• Exercise details
Pick out every line of the entries below where "Would" occurs, and copy those lines.

• Input records
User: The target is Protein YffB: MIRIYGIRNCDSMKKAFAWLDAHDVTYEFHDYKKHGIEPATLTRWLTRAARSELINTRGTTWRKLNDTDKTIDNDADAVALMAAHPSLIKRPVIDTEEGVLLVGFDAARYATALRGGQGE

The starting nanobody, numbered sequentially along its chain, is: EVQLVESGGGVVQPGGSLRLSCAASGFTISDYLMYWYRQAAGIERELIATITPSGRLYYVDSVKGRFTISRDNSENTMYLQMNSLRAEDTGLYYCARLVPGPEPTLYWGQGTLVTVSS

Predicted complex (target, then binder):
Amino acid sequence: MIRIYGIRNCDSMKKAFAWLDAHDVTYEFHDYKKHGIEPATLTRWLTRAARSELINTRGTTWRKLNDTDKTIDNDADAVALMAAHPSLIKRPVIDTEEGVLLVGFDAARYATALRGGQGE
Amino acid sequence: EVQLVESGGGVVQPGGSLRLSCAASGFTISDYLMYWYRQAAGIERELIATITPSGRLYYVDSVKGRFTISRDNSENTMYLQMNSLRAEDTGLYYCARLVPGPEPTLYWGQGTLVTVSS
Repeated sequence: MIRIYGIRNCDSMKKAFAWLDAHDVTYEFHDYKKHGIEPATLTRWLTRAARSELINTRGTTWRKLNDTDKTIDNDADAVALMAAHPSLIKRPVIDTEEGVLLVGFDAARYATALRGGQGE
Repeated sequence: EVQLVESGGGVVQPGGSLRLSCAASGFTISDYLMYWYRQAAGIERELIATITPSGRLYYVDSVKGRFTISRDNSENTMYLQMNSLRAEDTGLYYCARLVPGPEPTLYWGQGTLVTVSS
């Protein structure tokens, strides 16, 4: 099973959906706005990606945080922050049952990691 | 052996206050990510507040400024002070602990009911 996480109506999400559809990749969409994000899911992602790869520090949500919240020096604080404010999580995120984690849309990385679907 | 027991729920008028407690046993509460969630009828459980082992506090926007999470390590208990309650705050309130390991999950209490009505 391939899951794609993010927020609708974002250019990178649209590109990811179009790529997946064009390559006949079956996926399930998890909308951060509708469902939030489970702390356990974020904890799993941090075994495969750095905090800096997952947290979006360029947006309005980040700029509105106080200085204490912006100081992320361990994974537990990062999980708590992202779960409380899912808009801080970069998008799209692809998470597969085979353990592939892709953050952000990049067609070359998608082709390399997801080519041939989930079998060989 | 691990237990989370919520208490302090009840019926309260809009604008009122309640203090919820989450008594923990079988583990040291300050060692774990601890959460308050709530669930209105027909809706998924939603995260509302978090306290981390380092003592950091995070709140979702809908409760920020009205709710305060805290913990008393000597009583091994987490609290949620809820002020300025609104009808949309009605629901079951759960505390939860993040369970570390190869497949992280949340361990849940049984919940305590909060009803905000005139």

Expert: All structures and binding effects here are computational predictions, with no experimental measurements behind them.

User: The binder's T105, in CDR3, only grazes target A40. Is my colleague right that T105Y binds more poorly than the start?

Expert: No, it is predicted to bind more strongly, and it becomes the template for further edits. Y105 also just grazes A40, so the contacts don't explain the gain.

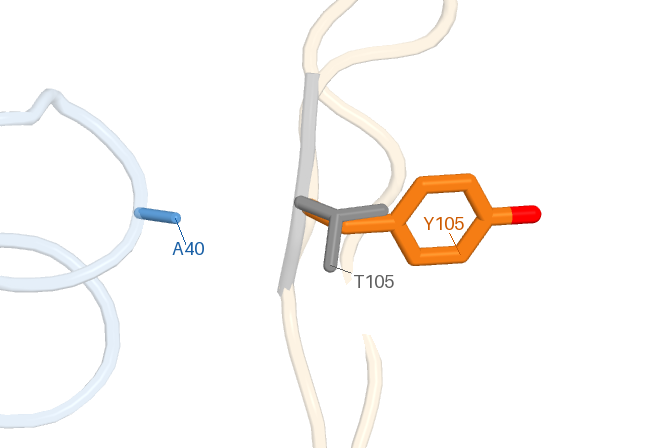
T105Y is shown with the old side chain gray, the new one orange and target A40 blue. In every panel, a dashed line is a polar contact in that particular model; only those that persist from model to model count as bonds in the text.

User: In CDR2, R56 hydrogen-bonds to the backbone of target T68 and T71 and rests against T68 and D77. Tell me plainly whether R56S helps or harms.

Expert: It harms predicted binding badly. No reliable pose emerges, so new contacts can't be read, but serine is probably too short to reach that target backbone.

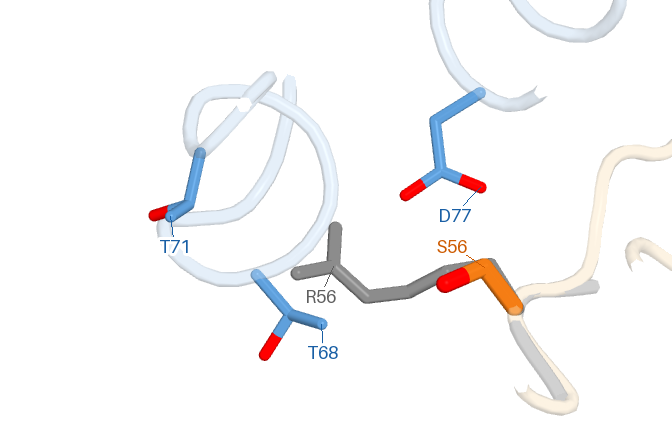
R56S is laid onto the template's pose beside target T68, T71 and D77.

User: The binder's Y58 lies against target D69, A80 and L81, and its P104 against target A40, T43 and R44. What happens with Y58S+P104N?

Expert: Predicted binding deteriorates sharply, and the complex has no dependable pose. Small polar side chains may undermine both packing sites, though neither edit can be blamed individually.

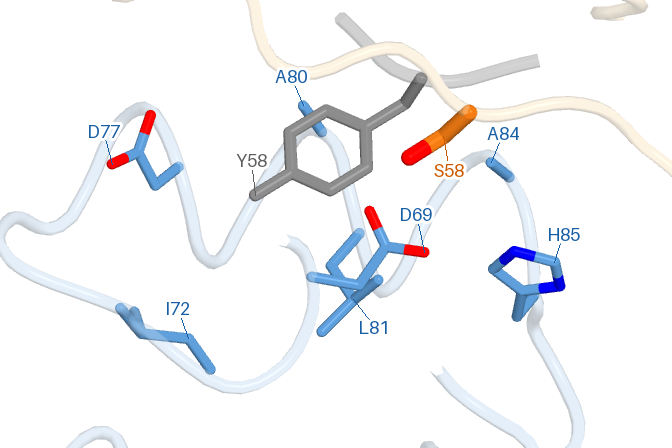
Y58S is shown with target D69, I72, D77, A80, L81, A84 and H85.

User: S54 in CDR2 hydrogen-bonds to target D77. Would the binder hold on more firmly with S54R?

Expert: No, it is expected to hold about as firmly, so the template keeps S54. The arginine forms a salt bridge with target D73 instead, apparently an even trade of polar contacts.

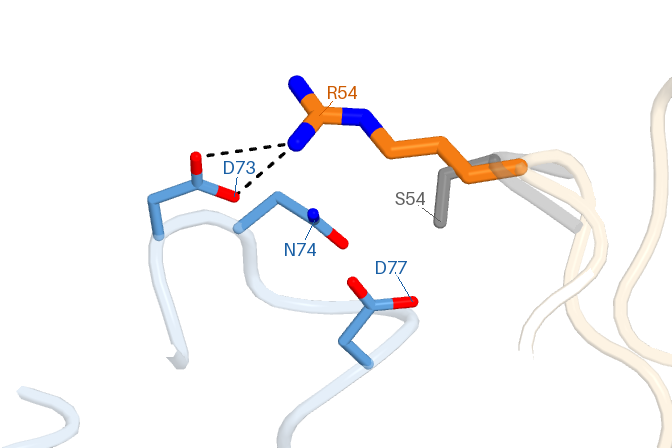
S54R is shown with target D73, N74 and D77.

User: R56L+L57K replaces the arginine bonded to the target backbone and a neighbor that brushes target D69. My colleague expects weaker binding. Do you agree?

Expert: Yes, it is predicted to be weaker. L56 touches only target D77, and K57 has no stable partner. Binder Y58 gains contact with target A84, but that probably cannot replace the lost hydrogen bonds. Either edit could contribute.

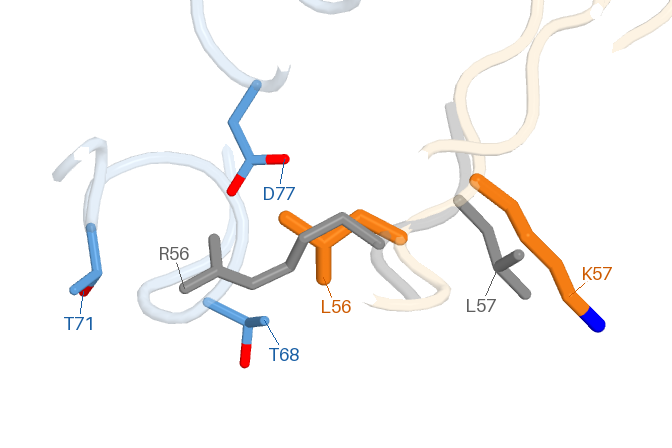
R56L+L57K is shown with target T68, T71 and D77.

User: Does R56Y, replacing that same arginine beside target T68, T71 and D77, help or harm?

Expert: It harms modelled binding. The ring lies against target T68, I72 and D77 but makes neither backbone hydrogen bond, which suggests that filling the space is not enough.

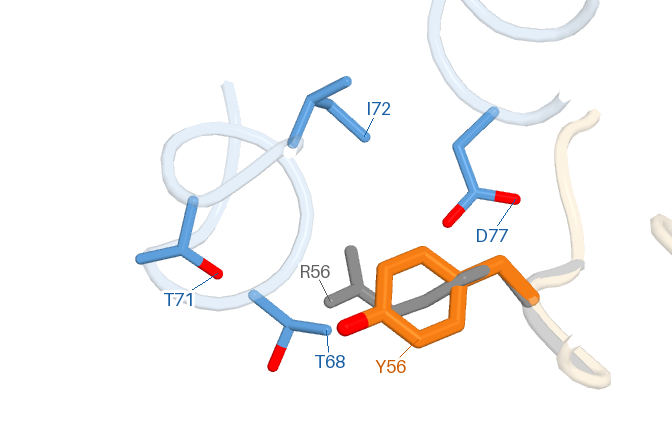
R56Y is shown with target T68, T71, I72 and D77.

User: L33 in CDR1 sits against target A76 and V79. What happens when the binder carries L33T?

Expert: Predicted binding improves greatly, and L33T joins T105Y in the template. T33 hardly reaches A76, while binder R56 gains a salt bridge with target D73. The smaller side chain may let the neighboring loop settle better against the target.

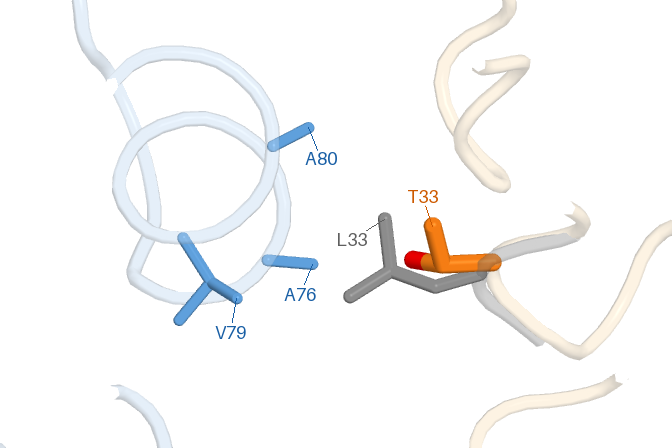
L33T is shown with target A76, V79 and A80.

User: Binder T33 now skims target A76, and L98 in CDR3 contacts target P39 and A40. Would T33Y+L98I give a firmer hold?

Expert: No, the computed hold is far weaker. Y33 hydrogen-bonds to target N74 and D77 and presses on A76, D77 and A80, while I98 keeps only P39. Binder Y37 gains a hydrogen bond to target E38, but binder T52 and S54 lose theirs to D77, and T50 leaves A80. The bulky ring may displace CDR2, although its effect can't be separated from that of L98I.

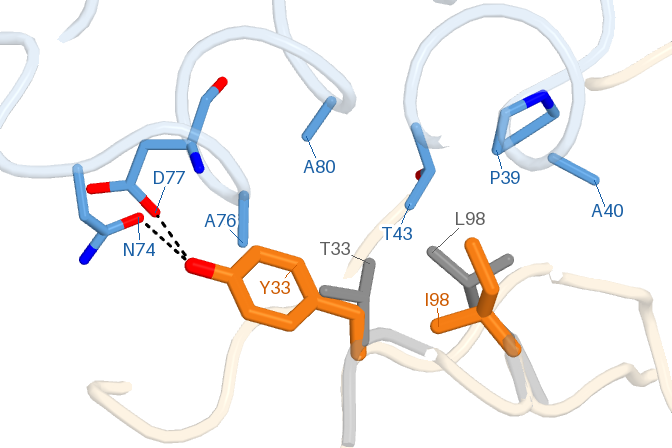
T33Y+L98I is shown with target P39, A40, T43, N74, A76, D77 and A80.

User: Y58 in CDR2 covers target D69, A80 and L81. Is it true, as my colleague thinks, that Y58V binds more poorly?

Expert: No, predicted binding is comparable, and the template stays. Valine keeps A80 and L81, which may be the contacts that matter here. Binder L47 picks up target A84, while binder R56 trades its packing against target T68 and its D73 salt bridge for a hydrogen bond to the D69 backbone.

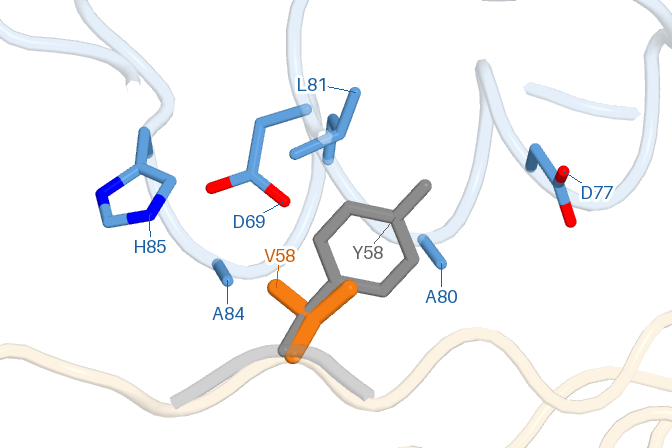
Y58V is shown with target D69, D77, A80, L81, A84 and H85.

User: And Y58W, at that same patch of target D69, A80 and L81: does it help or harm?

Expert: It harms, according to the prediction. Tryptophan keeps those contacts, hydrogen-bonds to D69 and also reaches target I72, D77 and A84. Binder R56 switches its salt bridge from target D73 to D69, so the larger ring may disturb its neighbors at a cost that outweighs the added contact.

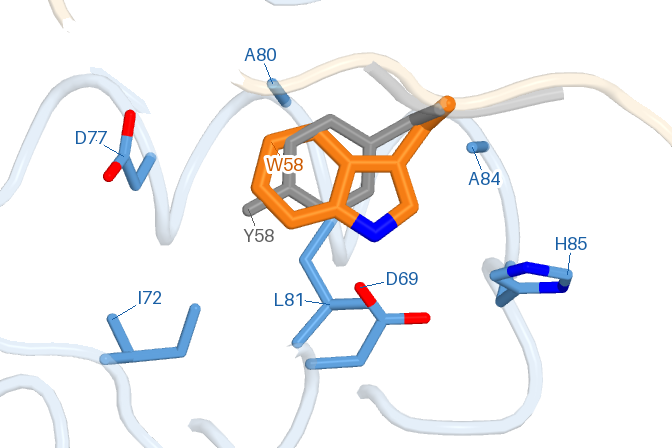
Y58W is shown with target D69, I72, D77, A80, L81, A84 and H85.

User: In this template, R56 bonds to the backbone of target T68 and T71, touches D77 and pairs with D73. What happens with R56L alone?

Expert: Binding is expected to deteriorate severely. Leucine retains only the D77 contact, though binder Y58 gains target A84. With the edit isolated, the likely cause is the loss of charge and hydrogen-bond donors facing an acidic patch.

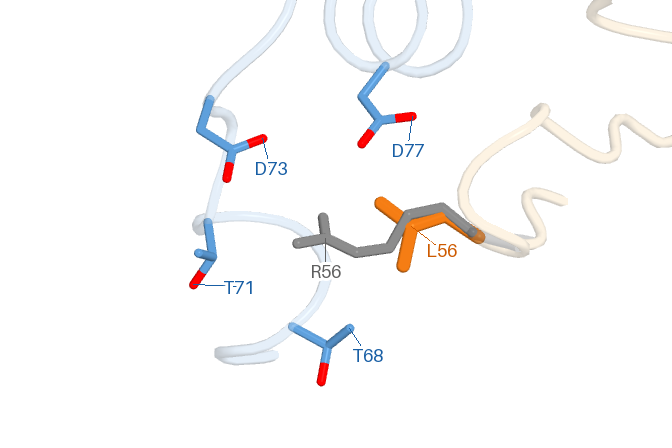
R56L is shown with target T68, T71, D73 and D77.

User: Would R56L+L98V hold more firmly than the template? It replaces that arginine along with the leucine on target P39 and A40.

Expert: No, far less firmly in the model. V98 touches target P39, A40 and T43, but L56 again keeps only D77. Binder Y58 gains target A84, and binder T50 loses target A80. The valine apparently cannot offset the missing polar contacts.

• Answer below
User: S54 in CDR2 hydrogen-bonds to target D77. Would the binder hold on more firmly with S54R?
User: Binder T33 now skims target A76, and L98 in CDR3 contacts target P39 and A40. Would T33Y+L98I give a firmer hold?
User: Would R56L+L98V hold more firmly than the template? It replaces that arginine along with the leucine on target P39 and A40.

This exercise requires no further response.